→ **WORK INSTRUCTION**: Please repeat the listing exactly, starting at its first line and stopping after the line that contains "Predicted starting complex, target".

→ **RECORDS TO PROCESS**:
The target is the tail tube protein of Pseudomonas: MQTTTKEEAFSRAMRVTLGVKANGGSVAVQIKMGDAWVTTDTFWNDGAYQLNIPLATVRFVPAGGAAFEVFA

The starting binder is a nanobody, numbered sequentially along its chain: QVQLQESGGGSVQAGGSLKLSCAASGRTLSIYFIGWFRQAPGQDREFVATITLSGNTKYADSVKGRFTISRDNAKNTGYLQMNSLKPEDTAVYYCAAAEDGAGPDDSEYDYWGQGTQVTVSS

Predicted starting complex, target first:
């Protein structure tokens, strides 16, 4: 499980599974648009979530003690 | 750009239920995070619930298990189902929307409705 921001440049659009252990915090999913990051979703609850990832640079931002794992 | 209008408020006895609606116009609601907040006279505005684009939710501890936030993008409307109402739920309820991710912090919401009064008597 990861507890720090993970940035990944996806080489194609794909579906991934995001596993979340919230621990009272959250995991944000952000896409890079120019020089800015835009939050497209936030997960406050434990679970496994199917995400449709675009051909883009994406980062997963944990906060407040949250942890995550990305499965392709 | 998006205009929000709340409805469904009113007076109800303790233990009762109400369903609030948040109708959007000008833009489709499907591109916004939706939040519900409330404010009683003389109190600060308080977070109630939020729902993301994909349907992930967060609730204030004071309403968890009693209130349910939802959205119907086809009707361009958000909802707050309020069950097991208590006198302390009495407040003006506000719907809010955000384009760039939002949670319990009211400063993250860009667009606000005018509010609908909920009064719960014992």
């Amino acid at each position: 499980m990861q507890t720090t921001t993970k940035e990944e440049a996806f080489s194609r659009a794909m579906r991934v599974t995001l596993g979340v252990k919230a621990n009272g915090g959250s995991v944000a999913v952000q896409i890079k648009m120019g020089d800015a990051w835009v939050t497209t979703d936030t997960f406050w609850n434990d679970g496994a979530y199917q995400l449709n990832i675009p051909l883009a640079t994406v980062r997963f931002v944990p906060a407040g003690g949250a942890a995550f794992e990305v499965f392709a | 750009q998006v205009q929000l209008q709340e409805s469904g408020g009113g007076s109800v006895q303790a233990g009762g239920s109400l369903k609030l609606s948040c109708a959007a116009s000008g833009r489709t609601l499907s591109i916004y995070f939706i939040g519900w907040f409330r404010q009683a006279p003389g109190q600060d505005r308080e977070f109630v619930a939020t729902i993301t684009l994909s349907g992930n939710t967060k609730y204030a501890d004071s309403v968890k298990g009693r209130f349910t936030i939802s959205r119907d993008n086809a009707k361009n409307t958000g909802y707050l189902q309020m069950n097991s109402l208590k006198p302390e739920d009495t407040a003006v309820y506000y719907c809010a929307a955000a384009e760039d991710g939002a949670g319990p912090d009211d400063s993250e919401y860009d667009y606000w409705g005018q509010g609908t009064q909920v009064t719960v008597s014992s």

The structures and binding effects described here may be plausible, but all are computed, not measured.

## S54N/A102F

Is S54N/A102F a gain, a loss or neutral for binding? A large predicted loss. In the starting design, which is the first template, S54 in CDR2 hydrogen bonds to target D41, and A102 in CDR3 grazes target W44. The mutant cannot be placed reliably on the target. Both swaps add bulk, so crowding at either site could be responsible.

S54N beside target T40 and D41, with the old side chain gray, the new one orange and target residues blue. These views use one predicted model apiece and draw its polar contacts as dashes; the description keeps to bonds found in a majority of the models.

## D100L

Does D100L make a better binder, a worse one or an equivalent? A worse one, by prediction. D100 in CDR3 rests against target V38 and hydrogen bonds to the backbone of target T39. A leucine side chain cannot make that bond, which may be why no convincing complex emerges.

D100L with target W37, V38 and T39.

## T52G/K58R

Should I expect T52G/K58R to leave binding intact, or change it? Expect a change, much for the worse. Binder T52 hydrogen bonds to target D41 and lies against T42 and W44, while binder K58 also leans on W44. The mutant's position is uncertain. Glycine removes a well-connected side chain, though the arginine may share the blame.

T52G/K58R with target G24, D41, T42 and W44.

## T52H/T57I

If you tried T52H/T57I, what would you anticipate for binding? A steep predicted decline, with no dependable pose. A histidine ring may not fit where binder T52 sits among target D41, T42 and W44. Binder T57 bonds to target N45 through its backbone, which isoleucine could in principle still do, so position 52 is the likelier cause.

→ **RESPONSE AREA**:
The target is the tail tube protein of Pseudomonas: MQTTTKEEAFSRAMRVTLGVKANGGSVAVQIKMGDAWVTTDTFWNDGAYQLNIPLATVRFVPAGGAAFEVFA

The starting binder is a nanobody, numbered sequentially along its chain: QVQLQESGGGSVQAGGSLKLSCAASGRTLSIYFIGWFRQAPGQDREFVATITLSGNTKYADSVKGRFTISRDNAKNTGYLQMNSLKPEDTAVYYCAAAEDGAGPDDSEYDYWGQGTQVTVSS

Predicted starting complex, target first:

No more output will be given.